_Goal of the exercise:_
Looking at the listing below, how many lines include "antibody"? Answer with the number only.

_Dataset records:_
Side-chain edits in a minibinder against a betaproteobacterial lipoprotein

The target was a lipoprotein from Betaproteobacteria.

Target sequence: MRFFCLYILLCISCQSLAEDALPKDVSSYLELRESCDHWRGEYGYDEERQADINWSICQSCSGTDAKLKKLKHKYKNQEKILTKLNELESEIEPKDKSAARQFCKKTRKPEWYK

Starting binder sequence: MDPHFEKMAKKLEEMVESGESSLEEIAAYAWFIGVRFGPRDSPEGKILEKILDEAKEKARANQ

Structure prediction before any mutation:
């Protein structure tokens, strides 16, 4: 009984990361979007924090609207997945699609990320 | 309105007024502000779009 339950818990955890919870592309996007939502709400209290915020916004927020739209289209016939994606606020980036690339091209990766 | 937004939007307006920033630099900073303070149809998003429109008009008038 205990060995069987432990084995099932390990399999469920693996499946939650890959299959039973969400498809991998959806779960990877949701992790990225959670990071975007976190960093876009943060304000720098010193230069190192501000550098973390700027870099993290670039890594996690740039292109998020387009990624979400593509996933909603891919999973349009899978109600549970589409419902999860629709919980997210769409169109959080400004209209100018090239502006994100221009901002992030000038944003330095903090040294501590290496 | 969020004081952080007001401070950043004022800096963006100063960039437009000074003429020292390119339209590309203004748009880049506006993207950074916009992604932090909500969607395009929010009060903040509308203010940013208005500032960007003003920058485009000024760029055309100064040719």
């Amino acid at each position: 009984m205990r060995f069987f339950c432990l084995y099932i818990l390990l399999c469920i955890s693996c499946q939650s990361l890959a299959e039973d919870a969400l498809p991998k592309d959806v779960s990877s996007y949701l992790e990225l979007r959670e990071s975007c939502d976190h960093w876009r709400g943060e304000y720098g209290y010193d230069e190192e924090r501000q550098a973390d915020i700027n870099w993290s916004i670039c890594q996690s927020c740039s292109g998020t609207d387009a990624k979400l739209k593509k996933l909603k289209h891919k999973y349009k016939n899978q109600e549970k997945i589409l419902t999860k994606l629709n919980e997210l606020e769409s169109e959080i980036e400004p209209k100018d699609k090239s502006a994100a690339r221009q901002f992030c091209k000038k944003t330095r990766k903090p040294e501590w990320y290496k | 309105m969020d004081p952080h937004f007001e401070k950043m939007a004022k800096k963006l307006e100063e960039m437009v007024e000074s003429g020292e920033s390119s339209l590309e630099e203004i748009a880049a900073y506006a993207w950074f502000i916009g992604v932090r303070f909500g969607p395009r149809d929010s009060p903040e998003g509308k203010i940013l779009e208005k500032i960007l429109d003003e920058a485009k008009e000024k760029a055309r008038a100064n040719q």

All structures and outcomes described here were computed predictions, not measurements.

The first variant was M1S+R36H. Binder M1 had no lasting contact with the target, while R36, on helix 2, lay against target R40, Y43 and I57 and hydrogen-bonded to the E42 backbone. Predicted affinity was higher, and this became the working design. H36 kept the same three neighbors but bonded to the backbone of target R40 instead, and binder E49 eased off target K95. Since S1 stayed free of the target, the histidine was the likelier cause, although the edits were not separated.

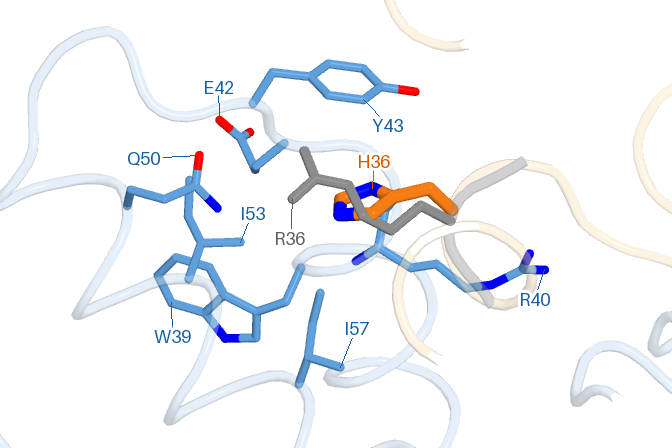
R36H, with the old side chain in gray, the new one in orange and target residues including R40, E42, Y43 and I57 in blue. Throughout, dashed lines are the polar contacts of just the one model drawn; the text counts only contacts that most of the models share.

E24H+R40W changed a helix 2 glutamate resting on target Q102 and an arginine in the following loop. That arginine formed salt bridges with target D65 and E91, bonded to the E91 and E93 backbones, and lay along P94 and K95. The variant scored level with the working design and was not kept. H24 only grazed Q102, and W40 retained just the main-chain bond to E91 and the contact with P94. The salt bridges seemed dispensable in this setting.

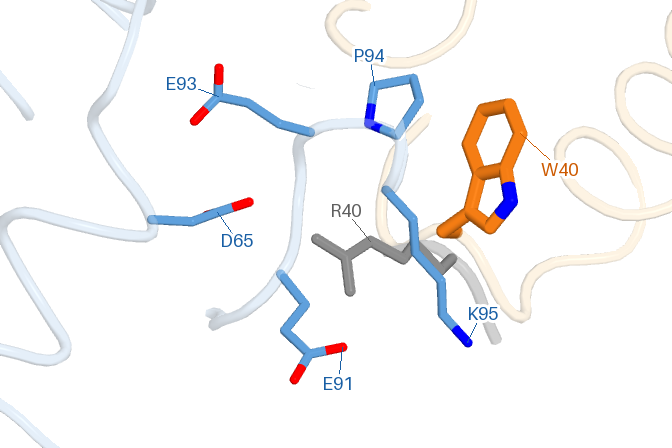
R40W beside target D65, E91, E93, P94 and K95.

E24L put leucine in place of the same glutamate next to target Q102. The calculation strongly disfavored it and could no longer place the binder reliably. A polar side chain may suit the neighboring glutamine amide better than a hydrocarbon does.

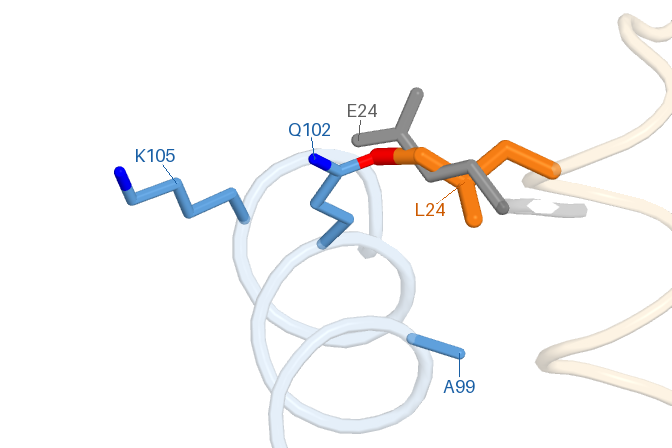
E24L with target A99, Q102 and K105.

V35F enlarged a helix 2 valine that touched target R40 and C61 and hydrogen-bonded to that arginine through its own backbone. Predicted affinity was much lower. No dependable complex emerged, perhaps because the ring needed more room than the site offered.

---

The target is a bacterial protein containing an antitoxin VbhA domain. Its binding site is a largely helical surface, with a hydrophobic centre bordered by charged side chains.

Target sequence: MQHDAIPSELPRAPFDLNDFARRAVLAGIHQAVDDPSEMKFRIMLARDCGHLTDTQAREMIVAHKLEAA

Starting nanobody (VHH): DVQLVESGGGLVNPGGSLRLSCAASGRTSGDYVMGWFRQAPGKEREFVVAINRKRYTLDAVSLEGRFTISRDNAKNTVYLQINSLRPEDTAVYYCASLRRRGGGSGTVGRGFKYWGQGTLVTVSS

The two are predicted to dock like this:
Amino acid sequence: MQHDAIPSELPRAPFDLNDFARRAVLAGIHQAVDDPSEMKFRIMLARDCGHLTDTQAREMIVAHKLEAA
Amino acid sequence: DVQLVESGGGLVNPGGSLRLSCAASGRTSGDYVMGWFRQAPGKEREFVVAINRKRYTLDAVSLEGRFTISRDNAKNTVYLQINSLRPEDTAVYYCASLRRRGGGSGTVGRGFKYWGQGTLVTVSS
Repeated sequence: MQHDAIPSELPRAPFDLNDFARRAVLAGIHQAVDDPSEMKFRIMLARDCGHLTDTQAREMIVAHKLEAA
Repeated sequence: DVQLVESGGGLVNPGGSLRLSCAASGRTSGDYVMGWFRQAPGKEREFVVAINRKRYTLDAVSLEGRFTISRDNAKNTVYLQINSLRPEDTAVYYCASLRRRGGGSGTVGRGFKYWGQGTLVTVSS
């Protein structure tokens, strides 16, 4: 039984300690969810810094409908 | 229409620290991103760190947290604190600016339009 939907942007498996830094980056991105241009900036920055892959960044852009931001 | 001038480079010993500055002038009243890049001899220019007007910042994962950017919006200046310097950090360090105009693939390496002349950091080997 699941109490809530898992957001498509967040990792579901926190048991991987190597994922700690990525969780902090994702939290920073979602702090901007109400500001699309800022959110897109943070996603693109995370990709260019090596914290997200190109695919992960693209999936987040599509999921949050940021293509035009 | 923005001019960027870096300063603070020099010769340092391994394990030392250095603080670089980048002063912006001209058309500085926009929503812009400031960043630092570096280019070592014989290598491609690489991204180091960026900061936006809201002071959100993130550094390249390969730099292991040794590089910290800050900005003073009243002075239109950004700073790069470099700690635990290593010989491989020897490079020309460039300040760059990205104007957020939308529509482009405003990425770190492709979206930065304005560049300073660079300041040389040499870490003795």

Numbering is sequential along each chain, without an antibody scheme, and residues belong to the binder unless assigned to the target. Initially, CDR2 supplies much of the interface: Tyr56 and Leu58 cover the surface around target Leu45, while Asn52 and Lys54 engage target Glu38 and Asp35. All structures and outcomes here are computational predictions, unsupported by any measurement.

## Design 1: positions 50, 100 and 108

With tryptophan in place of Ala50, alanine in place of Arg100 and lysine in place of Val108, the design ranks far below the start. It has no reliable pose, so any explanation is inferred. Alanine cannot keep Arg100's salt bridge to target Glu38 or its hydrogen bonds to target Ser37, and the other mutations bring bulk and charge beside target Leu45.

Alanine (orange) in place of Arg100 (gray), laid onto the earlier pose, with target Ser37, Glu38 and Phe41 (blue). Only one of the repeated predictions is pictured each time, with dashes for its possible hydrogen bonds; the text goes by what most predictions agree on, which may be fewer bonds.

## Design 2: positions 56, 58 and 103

* * *

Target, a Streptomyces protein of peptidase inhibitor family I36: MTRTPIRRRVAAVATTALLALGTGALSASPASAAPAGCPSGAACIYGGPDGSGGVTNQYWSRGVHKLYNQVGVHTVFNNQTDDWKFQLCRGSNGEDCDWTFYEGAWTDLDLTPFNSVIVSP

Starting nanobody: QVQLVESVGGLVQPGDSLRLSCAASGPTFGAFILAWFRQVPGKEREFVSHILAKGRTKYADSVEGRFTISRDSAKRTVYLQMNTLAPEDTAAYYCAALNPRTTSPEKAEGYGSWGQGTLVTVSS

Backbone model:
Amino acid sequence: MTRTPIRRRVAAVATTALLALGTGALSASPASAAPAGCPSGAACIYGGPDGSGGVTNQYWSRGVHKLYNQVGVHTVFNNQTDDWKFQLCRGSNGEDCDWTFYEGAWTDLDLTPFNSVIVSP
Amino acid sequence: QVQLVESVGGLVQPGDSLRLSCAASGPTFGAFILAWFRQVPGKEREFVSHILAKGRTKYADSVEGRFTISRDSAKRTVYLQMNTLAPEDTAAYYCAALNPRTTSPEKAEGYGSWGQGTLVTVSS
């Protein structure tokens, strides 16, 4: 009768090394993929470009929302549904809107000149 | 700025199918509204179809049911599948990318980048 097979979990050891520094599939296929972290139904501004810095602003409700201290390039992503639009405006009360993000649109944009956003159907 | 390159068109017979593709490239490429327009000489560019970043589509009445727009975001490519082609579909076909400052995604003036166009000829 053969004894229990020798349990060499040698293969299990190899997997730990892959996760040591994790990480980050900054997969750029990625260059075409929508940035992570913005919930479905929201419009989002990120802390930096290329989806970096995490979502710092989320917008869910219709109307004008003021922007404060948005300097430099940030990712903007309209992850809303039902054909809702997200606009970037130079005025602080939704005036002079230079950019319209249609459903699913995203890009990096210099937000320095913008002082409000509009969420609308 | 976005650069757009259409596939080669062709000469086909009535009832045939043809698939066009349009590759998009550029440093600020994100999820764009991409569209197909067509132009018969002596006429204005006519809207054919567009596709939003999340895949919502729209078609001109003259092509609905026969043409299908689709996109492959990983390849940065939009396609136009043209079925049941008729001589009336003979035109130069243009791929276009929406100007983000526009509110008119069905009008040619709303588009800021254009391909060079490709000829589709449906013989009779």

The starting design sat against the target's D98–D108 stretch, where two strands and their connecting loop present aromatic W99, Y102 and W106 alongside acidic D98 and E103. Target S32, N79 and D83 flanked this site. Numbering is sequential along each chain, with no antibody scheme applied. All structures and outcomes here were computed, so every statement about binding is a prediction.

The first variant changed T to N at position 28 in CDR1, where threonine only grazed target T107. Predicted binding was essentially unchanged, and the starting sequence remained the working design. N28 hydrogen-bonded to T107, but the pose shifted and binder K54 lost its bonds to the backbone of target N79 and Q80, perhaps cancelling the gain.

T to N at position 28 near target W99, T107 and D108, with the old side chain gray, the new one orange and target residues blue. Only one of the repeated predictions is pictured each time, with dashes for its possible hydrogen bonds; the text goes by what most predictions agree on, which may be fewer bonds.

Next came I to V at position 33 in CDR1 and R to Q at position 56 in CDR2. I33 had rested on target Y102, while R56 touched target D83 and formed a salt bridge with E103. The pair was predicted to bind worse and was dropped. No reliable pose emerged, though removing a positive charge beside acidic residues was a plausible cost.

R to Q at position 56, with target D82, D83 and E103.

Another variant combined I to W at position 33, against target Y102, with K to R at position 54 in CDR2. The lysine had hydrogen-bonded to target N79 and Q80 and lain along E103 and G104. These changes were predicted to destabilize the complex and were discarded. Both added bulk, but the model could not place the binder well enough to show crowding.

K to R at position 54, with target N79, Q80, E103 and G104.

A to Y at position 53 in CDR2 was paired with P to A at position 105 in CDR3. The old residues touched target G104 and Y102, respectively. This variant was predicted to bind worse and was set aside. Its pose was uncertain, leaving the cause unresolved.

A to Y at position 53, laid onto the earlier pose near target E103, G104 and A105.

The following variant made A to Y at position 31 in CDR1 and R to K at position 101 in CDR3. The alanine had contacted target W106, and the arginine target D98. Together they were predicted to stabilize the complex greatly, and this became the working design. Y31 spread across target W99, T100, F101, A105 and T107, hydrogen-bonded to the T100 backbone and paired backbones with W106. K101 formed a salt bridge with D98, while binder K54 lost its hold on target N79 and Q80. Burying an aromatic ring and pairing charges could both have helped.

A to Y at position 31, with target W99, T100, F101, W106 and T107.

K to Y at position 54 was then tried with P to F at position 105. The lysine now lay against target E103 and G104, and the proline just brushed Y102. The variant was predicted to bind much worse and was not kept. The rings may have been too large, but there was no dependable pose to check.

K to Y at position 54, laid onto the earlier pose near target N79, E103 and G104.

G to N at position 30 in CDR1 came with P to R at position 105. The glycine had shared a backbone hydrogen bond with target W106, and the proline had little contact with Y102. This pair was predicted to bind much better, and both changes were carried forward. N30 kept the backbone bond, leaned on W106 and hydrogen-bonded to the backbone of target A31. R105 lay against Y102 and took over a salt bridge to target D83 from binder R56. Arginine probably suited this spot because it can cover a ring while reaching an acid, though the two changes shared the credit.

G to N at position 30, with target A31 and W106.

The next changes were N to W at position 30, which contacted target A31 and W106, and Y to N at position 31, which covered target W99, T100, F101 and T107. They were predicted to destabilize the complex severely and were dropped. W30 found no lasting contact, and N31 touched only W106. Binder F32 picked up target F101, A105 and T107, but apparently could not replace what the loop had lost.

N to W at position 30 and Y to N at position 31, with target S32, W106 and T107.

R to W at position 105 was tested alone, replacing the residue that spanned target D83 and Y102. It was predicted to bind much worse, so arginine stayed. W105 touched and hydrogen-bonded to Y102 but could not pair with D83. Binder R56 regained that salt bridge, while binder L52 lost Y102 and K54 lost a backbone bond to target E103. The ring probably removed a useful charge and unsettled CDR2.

_Answer box:_
2